What is being asked —
Take the entries that follow and return exactly the lines from the one holding "V45T with target L32, P33, C36 and L101." through the one holding "N13E, with no", both included. Nothing else is needed.

Stored dataset items —
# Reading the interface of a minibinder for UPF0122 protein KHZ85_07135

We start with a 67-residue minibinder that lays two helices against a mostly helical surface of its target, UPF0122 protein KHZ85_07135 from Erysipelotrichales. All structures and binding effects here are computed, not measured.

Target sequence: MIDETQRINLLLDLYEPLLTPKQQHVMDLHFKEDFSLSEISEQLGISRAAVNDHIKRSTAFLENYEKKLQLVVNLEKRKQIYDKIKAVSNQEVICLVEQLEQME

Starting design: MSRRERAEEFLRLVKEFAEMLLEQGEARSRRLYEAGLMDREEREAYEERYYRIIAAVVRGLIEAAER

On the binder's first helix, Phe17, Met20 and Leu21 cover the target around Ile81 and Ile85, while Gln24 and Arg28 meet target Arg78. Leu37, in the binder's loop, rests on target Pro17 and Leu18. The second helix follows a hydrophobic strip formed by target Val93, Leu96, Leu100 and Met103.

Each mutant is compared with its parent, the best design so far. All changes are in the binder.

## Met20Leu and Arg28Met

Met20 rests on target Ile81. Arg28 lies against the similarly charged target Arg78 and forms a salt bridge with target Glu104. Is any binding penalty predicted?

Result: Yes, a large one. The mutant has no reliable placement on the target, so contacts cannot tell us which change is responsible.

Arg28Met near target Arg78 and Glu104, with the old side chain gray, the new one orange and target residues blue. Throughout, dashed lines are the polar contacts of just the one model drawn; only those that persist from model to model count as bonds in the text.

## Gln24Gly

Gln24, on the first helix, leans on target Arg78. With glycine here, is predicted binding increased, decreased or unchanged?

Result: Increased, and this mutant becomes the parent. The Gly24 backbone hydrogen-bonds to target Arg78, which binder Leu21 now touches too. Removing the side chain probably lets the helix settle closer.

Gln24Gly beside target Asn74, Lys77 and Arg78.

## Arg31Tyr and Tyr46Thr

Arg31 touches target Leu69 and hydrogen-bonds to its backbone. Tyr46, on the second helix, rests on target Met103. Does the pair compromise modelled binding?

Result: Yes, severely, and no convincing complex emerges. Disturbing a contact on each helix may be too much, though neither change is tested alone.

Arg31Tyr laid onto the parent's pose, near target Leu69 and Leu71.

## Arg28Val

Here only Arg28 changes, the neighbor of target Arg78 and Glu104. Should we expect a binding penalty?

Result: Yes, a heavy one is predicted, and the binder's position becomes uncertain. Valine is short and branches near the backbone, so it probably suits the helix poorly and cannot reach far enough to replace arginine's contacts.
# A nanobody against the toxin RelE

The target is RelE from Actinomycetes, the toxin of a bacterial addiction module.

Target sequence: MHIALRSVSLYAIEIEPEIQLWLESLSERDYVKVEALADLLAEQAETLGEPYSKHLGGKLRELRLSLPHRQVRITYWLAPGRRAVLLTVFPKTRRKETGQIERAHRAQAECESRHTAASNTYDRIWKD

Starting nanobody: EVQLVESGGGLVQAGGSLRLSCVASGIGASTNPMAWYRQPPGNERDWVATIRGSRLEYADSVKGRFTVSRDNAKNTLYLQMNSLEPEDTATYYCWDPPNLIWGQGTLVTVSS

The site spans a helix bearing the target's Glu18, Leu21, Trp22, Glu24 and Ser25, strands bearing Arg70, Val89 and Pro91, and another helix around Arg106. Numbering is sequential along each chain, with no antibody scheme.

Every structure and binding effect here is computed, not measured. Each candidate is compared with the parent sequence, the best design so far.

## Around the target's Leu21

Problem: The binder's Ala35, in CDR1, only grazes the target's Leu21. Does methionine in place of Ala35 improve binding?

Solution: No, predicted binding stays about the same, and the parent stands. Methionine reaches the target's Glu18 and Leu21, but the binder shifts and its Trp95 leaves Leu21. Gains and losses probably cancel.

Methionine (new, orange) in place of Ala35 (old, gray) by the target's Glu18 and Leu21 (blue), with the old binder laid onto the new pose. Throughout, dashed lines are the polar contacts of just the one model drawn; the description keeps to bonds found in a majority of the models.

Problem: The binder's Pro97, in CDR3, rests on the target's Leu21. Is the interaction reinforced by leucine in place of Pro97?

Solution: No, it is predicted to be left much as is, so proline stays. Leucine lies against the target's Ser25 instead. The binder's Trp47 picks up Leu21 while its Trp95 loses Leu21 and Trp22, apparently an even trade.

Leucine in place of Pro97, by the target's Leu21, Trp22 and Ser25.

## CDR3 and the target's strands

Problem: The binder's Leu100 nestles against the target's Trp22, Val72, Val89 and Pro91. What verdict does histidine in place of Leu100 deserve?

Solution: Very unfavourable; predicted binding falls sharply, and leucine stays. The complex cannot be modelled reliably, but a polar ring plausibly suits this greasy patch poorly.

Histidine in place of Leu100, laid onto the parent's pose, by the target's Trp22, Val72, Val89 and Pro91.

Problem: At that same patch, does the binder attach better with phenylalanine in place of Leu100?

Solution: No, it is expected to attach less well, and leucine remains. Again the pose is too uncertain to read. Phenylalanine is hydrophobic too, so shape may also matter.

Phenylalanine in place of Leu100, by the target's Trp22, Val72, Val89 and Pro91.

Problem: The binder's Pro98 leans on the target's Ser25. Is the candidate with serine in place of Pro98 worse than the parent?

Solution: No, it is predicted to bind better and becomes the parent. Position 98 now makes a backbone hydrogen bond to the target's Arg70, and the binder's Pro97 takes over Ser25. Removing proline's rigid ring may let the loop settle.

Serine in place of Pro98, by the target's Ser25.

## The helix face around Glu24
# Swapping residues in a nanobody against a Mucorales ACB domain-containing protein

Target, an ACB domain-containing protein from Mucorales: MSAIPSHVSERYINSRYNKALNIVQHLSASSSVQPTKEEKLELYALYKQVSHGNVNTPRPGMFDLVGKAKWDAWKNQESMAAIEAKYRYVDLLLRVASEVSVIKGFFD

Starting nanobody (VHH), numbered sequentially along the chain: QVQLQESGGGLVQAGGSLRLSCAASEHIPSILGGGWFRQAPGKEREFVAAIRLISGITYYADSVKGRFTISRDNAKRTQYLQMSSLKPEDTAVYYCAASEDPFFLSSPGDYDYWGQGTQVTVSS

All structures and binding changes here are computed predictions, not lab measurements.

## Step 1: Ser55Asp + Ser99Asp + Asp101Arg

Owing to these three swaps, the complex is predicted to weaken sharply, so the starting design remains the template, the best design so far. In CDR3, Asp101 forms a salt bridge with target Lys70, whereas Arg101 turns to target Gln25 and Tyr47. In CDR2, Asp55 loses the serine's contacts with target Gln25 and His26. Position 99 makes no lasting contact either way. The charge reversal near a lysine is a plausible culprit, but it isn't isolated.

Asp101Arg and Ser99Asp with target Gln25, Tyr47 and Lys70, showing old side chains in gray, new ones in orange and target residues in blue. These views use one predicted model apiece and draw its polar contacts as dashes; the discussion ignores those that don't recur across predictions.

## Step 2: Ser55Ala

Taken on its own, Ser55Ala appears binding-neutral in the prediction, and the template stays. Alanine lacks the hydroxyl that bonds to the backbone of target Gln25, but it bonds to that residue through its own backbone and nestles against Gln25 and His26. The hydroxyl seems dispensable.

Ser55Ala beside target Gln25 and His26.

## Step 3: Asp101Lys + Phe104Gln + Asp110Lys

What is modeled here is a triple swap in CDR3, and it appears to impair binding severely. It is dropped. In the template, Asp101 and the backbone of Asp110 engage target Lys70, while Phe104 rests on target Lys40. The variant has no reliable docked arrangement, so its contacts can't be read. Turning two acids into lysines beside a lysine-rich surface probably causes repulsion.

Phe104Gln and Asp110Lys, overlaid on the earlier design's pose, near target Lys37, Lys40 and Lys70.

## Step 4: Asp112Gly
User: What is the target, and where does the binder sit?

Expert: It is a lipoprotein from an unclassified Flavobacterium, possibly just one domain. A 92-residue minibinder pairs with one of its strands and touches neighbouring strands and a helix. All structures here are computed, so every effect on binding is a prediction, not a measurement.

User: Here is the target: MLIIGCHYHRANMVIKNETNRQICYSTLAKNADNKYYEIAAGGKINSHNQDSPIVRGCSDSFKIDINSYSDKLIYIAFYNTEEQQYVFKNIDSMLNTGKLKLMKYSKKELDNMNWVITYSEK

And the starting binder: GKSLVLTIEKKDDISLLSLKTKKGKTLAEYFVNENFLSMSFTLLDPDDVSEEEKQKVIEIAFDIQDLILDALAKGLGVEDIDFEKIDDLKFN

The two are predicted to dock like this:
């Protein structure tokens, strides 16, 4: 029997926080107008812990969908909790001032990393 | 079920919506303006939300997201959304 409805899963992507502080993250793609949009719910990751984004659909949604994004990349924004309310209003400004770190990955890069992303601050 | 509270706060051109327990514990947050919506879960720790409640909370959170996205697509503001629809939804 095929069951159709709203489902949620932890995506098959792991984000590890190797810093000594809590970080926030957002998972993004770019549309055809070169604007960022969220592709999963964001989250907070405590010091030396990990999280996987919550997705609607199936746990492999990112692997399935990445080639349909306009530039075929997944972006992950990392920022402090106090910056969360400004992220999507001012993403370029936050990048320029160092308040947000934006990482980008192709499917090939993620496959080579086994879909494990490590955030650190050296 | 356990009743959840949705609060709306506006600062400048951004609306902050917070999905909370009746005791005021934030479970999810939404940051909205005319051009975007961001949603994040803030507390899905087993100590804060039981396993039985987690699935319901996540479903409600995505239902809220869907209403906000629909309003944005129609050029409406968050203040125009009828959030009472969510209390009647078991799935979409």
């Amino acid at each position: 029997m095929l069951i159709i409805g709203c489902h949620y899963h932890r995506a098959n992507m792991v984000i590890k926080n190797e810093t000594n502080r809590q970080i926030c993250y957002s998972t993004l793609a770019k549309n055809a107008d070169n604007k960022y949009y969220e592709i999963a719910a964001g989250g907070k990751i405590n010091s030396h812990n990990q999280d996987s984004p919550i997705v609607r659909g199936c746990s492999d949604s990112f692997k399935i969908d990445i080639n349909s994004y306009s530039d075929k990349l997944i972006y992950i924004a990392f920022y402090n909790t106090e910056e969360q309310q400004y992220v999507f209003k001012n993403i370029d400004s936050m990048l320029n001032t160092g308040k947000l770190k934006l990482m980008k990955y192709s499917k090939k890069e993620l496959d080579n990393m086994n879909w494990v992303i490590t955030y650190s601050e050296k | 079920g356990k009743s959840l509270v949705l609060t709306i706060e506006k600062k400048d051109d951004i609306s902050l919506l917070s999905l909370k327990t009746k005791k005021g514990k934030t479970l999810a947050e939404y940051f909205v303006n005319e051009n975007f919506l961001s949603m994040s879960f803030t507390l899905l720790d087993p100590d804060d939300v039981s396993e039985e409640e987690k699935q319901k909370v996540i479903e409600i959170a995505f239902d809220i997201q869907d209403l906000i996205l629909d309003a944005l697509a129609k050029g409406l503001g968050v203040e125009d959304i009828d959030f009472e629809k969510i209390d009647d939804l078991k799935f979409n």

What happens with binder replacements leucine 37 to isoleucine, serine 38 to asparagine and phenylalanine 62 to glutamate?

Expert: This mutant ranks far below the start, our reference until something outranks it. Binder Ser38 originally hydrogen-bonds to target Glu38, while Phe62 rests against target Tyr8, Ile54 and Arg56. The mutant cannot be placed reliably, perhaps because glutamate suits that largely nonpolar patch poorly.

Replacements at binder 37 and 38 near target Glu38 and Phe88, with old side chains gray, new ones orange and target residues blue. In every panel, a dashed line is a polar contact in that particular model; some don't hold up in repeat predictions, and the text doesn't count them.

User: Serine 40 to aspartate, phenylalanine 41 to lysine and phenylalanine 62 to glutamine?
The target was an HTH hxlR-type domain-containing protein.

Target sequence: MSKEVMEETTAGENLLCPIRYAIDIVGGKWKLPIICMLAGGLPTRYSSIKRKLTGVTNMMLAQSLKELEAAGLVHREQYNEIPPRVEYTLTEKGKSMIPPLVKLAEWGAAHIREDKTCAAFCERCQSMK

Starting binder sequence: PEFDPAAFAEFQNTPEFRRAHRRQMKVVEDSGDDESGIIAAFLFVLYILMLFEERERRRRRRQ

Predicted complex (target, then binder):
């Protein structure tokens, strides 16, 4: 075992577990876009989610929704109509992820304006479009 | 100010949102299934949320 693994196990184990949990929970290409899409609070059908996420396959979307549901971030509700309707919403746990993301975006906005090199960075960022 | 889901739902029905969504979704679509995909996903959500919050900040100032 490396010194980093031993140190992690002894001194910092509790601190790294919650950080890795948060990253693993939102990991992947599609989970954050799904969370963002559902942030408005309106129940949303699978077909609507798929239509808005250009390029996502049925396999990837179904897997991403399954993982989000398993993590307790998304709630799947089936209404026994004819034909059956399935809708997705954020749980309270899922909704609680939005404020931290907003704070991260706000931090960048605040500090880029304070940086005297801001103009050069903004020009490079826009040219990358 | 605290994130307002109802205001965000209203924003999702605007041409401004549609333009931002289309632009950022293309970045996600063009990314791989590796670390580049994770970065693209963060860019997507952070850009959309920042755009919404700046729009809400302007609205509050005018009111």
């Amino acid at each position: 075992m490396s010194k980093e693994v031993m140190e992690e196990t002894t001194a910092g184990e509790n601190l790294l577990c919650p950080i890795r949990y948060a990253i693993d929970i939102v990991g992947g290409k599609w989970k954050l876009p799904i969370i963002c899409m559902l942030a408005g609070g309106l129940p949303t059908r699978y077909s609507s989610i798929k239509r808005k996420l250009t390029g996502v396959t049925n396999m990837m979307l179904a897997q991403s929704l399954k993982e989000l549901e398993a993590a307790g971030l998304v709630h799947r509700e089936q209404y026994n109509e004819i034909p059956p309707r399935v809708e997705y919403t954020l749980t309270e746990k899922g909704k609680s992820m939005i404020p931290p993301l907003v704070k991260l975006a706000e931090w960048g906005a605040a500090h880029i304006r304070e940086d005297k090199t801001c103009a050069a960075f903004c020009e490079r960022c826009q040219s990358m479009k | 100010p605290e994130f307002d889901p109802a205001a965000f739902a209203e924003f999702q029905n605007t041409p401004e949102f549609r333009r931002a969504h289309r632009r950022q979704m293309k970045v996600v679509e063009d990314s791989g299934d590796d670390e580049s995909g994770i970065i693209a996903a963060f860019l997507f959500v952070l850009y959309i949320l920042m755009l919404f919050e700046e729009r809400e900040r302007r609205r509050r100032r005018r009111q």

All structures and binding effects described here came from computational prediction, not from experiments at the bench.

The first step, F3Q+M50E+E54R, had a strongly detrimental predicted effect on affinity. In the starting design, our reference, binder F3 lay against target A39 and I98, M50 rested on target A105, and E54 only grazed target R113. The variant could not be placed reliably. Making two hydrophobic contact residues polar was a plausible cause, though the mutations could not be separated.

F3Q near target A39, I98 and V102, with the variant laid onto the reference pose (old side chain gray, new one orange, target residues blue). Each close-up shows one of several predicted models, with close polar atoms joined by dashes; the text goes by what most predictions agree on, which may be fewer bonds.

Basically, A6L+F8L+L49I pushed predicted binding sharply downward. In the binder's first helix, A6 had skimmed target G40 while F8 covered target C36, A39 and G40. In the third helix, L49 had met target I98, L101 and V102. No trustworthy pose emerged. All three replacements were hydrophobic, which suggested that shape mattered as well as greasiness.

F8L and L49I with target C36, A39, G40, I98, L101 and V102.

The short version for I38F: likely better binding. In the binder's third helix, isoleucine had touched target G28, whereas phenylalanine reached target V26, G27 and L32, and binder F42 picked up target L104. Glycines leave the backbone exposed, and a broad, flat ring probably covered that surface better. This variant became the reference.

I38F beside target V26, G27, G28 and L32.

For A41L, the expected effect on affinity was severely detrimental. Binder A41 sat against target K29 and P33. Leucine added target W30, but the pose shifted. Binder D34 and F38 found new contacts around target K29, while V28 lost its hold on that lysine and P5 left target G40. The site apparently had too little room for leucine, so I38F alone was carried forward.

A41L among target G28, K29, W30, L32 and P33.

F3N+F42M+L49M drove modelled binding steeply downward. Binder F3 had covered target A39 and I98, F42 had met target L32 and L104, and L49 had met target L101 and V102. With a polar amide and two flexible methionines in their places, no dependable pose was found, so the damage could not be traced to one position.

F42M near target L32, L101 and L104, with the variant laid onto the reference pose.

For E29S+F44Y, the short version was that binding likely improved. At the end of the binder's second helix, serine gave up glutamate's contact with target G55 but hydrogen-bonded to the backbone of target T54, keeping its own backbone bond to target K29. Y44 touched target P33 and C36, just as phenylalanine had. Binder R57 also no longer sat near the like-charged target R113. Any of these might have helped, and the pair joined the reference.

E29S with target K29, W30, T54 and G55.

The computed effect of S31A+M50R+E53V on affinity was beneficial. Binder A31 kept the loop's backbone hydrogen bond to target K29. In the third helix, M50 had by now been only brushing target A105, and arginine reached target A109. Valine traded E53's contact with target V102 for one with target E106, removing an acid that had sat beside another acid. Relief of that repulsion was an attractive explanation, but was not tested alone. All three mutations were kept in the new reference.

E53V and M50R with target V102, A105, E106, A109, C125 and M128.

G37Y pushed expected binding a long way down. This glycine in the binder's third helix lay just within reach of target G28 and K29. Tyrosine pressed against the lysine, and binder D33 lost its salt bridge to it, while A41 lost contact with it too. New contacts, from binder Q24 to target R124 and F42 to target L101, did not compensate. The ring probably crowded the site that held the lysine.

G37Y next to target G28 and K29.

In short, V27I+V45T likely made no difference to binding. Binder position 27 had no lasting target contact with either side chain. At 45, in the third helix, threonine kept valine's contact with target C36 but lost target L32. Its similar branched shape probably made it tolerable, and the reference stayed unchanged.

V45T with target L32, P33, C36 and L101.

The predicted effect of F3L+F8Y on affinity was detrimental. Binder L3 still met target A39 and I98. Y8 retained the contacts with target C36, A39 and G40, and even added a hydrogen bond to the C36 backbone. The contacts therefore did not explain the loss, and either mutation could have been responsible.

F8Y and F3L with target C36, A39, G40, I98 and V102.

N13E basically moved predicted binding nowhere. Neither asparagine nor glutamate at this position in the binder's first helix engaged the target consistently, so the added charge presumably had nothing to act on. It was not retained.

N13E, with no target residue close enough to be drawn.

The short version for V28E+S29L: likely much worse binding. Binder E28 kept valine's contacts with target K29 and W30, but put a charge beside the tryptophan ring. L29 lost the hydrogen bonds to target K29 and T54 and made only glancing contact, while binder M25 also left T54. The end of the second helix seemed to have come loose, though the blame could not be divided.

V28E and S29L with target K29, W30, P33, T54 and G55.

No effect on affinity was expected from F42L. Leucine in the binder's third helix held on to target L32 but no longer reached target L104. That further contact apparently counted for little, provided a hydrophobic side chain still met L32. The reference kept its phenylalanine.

Answer to the exercise —
V45T with target L32, P33, C36 and L101.

The predicted effect of F3L+F8Y on affinity was detrimental. Binder L3 still met target A39 and I98. Y8 retained the contacts with target C36, A39 and G40, and even added a hydrogen bond to the C36 backbone. The contacts therefore did not explain the loss, and either mutation could have been responsible.

F8Y and F3L with target C36, A39, G40, I98 and V102.

N13E basically moved predicted binding nowhere. Neither asparagine nor glutamate at this position in the binder's first helix engaged the target consistently, so the added charge presumably had nothing to act on. It was not retained.

N13E, with no target residue close enough to be drawn.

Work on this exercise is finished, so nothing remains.